A-3 Contamination par la RNasen
----Bien que le tampon fourni dans le kit ne contienne pas de RNase, il est facile de contaminer la RNase pendant le processus d'extraction et doit être manipulé avec précaution.
A-4 Pollution par électrophorèse
---- Remplacez le tampon d'électrophorèse et assurez-vous que les consommables et le tampon de chargement sont exempts de contamination par la RNase.
A-5 Trop de charge pour l'électrophorèse
---- Réduisez la quantité de chargement d'échantillon, le chargement de chaque puits ne doit pas dépasser 2 g.
A-1 La quantité d'échantillon est trop grande
---- Réduire la quantité d'échantillon.
A-2 Certains échantillons ont une teneur élevée en ADN et peuvent être traités avec de la DNase.
---- Effectuez un traitement à la DNase sans RNase sur la solution d'ARN obtenue, et l'ARN peut être directement utilisé pour des expériences ultérieures après le traitement, ou peut être purifié davantage par des kits de purification d'ARN.

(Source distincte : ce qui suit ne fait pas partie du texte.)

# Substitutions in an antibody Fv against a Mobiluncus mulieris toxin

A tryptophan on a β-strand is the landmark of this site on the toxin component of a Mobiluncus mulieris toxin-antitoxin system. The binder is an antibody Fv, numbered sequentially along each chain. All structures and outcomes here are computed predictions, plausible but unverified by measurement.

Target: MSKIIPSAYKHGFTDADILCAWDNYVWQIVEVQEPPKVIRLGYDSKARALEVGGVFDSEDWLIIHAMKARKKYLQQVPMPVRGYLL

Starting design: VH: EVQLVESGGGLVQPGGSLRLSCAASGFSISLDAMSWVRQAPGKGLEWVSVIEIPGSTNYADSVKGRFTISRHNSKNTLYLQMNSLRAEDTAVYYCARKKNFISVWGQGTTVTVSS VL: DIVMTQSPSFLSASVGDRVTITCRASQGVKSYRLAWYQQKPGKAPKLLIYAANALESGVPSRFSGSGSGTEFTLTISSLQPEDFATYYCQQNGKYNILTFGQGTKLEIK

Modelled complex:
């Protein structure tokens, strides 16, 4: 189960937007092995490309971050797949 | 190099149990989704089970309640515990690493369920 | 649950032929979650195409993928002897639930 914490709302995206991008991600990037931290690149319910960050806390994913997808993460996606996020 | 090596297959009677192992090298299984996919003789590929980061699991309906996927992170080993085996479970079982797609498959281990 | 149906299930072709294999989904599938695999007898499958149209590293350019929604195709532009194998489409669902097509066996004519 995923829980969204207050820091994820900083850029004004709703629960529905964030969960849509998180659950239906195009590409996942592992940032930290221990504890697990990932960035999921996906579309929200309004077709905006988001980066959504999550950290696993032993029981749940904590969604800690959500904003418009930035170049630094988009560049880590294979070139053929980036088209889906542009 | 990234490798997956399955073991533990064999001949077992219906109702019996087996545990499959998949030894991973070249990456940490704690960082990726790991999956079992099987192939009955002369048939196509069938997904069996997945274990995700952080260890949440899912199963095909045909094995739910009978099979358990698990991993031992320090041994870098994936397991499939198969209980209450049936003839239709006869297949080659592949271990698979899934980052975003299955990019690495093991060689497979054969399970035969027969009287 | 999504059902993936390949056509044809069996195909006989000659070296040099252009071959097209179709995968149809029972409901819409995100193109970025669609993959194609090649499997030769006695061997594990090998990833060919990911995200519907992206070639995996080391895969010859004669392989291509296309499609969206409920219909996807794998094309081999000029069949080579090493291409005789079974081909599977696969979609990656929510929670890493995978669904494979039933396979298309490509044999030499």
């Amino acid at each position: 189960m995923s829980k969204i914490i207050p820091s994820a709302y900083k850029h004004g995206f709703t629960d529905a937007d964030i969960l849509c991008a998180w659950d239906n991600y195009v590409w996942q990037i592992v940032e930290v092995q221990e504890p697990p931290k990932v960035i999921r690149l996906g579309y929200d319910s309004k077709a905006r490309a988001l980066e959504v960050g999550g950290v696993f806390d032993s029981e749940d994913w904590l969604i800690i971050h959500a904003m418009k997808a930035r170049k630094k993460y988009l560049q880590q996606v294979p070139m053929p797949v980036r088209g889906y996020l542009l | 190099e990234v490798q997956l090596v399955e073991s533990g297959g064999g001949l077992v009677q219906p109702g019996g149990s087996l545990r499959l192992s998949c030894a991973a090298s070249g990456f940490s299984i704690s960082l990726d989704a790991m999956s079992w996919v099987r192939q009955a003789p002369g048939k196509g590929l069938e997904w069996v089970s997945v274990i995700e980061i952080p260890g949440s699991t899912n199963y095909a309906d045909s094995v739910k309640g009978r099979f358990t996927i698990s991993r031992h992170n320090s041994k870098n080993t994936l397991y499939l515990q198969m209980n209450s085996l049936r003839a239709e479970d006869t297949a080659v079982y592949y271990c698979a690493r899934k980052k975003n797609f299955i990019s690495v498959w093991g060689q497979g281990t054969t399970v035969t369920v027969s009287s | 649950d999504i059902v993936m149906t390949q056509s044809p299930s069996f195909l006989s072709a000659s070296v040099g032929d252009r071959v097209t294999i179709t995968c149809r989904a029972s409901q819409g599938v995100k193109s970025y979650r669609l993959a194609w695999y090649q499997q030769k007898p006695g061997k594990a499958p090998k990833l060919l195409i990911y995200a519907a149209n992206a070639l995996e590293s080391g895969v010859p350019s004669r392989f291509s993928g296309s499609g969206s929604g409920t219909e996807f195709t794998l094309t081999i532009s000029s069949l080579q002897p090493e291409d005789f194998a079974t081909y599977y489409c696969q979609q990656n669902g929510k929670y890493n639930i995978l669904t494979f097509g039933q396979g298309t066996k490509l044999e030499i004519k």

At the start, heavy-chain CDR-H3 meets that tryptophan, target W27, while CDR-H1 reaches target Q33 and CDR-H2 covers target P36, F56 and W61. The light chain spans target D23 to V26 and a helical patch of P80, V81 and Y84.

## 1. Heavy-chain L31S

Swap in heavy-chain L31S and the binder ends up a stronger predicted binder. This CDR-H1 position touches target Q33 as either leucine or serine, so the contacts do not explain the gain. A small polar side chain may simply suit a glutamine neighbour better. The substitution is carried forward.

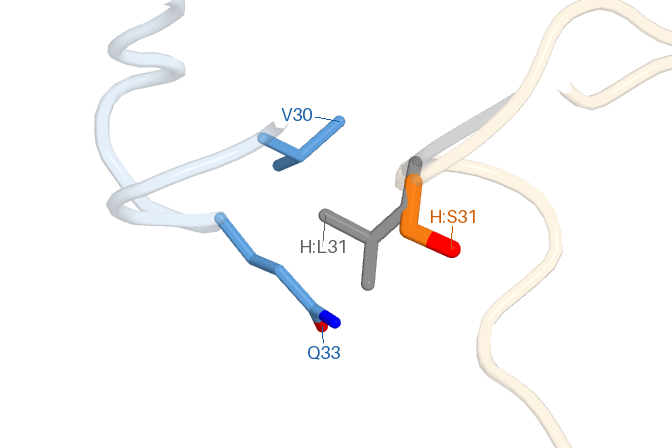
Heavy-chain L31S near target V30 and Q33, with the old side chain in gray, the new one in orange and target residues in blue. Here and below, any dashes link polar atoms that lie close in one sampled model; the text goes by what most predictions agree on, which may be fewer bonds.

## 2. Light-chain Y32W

Pour les verreries, cuites à 150°C pendant 4 h. Pour les récipients en plastique, immergé dans 0,5 M NaOH pendant 10 min, puis soigneusement rincé avec de l'eau sans RNase, puis stérilisé pour éliminer complètement la RNase. Les réactifs ou solutions utilisés dans l'expérience, en particulier l'eau, doivent être exempts de RNase. Utilisez de l'eau sans RNase pour toutes les préparations de réactifs (ajoutez de l'eau dans une bouteille en verre propre, ajoutez du DEPC à une concentration finale de 0,1% (V/V), agitez pendant la nuit et autoclave).
Depuis sa création, notre usine a développé des produits de première classe mondiale en respectant le principe
de qualité d'abord. Nos produits ont acquis une excellente réputation dans l'industrie et une grande confiance parmi les nouveaux et les anciens clients.